Dataset entries:
------------------------------------
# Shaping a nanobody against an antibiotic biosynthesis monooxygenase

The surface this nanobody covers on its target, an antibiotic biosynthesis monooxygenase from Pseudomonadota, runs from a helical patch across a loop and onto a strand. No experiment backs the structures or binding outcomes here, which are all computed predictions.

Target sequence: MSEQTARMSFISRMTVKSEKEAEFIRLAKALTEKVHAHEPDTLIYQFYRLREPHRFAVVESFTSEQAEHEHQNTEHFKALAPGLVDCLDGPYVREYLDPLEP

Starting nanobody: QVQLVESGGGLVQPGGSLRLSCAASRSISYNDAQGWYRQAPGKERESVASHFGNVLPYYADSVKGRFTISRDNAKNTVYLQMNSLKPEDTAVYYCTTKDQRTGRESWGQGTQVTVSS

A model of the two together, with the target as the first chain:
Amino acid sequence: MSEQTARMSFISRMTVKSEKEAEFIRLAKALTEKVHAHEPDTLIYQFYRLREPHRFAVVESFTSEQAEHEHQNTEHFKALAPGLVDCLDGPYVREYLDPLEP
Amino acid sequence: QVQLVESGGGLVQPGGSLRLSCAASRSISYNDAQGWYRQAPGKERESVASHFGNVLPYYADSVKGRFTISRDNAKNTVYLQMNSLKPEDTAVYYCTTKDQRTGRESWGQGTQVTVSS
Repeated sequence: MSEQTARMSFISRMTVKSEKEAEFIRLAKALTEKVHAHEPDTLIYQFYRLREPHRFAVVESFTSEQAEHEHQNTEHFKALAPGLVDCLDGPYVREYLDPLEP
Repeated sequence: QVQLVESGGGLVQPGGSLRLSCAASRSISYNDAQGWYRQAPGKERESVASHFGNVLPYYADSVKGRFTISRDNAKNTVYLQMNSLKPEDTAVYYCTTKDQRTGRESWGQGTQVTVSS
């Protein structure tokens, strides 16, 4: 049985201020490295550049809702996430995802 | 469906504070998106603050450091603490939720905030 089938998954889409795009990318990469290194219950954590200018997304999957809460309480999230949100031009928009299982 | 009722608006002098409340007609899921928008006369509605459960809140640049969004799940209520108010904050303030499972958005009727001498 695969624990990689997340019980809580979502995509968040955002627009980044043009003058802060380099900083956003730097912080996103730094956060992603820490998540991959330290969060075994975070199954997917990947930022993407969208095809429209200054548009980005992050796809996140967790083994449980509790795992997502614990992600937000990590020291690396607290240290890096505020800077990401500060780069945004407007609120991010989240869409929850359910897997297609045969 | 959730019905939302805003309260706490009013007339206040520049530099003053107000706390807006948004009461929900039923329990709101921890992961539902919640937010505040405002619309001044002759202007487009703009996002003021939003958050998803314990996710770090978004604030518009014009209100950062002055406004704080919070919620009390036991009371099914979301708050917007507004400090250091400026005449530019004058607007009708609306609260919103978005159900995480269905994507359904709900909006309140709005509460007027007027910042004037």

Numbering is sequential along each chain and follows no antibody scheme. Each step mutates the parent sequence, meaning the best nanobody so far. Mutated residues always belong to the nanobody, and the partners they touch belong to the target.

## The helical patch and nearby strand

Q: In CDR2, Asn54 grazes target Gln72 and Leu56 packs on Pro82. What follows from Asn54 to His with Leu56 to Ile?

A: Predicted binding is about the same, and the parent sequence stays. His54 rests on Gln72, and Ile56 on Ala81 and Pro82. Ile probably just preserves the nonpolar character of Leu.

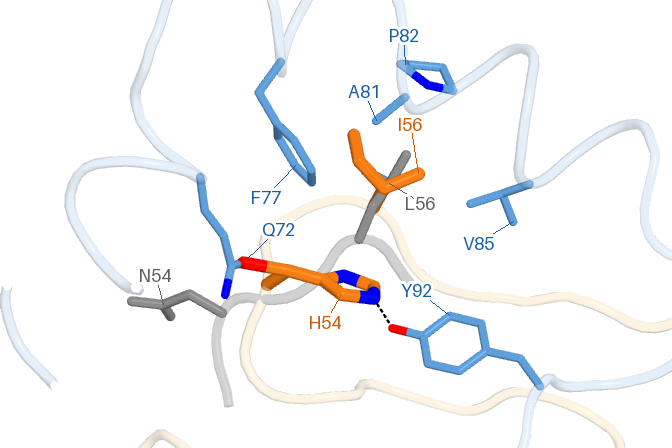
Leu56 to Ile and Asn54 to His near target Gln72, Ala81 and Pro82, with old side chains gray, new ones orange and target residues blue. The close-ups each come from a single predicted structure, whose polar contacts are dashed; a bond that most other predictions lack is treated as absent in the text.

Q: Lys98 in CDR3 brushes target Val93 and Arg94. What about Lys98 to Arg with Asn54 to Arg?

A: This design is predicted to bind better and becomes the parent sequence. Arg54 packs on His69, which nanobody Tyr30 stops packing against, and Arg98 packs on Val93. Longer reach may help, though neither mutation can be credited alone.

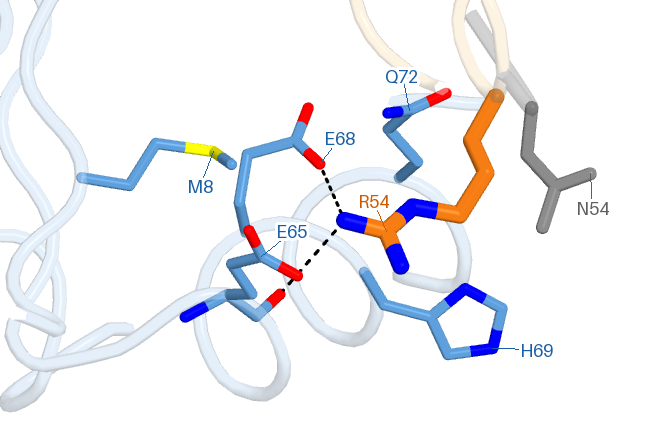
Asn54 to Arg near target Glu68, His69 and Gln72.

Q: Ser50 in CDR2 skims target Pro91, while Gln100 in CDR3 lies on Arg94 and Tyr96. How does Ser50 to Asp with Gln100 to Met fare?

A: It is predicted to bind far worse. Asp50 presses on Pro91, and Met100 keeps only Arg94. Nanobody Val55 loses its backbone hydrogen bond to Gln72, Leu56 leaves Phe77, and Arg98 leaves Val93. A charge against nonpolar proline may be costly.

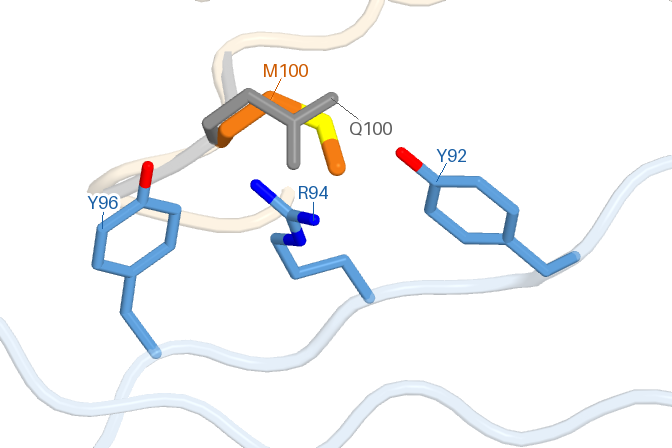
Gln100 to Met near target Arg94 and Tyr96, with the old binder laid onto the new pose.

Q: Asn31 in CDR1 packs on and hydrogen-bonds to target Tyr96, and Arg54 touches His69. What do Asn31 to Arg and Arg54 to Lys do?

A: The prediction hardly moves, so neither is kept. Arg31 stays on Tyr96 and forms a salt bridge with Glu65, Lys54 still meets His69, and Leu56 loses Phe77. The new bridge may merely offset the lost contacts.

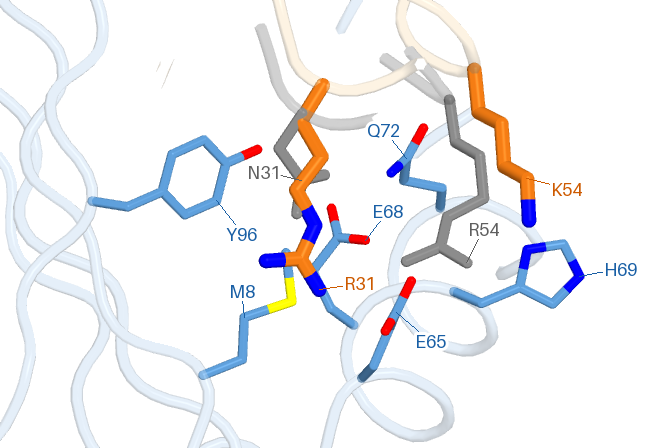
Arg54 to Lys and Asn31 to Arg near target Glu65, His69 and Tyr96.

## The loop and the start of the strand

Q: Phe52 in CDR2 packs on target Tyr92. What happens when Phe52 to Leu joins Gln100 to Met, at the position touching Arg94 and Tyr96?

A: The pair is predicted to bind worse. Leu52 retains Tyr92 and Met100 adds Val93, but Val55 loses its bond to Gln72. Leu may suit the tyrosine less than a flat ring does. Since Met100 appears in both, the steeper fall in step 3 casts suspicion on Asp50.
------------------------------------
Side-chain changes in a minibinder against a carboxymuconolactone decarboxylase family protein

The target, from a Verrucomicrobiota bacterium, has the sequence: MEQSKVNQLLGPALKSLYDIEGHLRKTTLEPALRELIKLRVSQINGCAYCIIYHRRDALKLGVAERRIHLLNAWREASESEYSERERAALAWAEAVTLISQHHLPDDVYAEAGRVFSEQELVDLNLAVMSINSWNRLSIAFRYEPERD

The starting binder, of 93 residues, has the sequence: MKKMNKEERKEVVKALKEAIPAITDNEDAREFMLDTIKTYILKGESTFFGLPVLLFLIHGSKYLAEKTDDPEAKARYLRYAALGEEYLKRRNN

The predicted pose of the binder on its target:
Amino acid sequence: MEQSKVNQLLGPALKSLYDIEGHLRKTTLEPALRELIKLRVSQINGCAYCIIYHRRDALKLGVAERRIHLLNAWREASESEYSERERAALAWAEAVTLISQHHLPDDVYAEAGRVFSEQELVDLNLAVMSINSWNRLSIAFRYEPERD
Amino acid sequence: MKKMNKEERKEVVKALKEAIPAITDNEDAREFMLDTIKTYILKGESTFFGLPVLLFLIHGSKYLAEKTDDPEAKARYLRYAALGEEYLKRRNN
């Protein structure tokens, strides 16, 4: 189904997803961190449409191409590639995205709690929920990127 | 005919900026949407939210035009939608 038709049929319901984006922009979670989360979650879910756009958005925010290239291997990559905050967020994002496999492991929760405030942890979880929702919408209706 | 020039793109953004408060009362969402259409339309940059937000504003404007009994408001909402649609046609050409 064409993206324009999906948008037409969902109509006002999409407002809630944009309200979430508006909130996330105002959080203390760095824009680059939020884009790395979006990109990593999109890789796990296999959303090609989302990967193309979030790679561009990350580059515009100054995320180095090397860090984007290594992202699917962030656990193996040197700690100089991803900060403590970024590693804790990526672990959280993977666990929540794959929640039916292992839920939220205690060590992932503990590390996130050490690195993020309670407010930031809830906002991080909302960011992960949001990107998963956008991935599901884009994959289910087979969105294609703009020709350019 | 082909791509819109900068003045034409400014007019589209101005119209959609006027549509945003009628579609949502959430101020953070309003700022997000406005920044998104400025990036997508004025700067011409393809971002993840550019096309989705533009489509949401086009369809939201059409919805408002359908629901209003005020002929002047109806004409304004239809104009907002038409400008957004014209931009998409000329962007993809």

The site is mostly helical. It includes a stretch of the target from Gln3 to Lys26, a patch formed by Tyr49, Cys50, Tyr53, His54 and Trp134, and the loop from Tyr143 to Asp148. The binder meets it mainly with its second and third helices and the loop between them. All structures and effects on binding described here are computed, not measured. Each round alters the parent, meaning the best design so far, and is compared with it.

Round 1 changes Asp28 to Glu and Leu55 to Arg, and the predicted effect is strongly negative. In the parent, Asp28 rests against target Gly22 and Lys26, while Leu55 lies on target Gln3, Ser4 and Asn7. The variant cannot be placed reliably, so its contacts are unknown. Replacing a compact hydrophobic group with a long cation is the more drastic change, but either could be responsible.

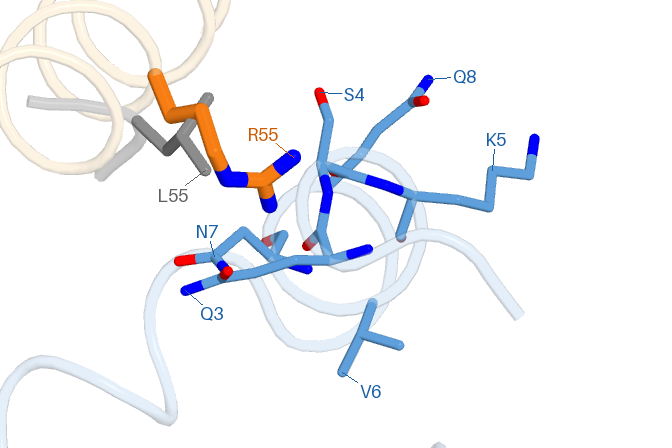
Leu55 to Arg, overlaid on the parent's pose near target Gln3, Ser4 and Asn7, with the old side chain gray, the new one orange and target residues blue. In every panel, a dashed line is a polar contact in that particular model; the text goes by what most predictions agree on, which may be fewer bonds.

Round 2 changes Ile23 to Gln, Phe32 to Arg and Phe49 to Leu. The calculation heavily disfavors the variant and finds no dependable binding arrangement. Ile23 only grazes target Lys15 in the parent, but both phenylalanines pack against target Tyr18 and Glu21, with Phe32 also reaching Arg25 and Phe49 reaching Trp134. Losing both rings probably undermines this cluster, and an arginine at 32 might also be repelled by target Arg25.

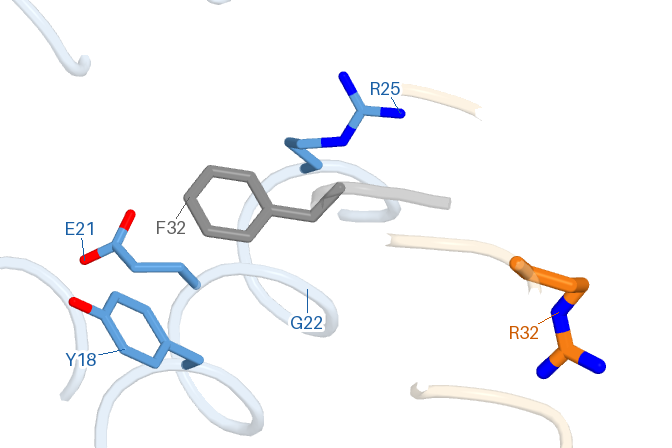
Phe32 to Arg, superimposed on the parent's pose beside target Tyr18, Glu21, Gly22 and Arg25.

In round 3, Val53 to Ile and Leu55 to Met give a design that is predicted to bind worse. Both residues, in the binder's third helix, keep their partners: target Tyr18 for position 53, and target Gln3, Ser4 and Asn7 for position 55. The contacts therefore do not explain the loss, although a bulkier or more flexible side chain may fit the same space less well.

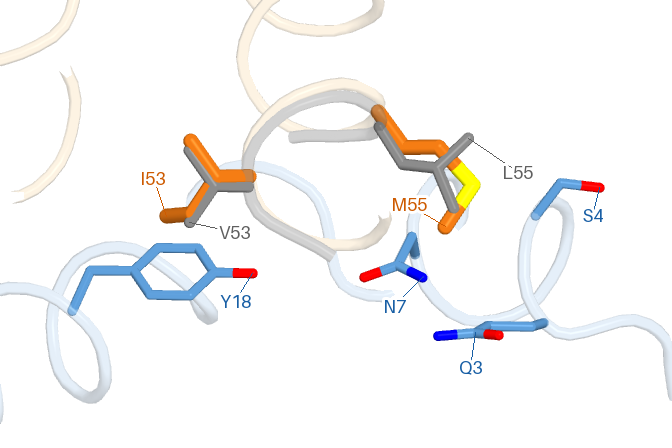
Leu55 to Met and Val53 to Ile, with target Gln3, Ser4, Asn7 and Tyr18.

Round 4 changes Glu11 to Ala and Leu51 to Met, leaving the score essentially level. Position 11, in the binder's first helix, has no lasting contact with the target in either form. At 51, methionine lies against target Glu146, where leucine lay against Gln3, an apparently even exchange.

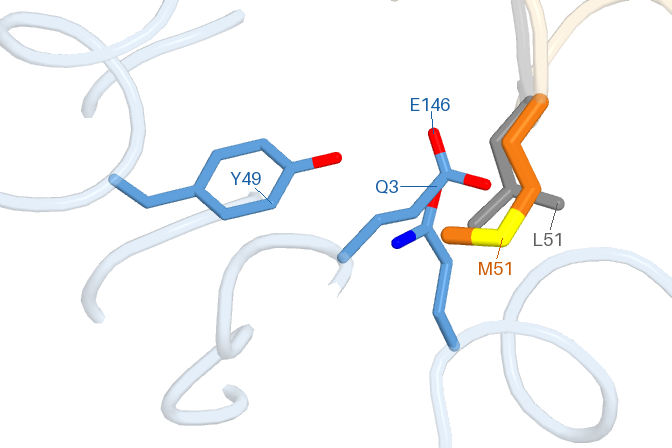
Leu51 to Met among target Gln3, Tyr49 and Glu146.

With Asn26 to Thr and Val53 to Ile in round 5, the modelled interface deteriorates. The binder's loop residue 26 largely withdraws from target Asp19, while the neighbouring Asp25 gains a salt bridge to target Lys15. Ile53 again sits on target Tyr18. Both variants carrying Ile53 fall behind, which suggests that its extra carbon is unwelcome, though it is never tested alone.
------------------------------------
WHAT TO WORK ON — Only the lines above from the one with "Q: Ser50 in" to the one with "A: The pair" should be printed, both included and exactly as written; no picture belongs in the copy.

RESPONSE TO THIS EXERCISE —
Q: Ser50 in CDR2 skims target Pro91, while Gln100 in CDR3 lies on Arg94 and Tyr96. How does Ser50 to Asp with Gln100 to Met fare?

A: It is predicted to bind far worse. Asp50 presses on Pro91, and Met100 keeps only Arg94. Nanobody Val55 loses its backbone hydrogen bond to Gln72, Leu56 leaves Phe77, and Arg98 leaves Val93. A charge against nonpolar proline may be costly.

Gln100 to Met near target Arg94 and Tyr96, with the old binder laid onto the new pose.

Q: Asn31 in CDR1 packs on and hydrogen-bonds to target Tyr96, and Arg54 touches His69. What do Asn31 to Arg and Arg54 to Lys do?

A: The prediction hardly moves, so neither is kept. Arg31 stays on Tyr96 and forms a salt bridge with Glu65, Lys54 still meets His69, and Leu56 loses Phe77. The new bridge may merely offset the lost contacts.

Arg54 to Lys and Asn31 to Arg near target Glu65, His69 and Tyr96.

## The loop and the start of the strand

Q: Phe52 in CDR2 packs on target Tyr92. What happens when Phe52 to Leu joins Gln100 to Met, at the position touching Arg94 and Tyr96?

A: The pair is predicted to bind worse. Leu52 retains Tyr92 and Met100 adds Val93, but Val55 loses its bond to Gln72. Leu may suit the tyrosine less than a flat ring does. Since Met100 appears in both, the steeper fall in step 3 casts suspicion on Asp50.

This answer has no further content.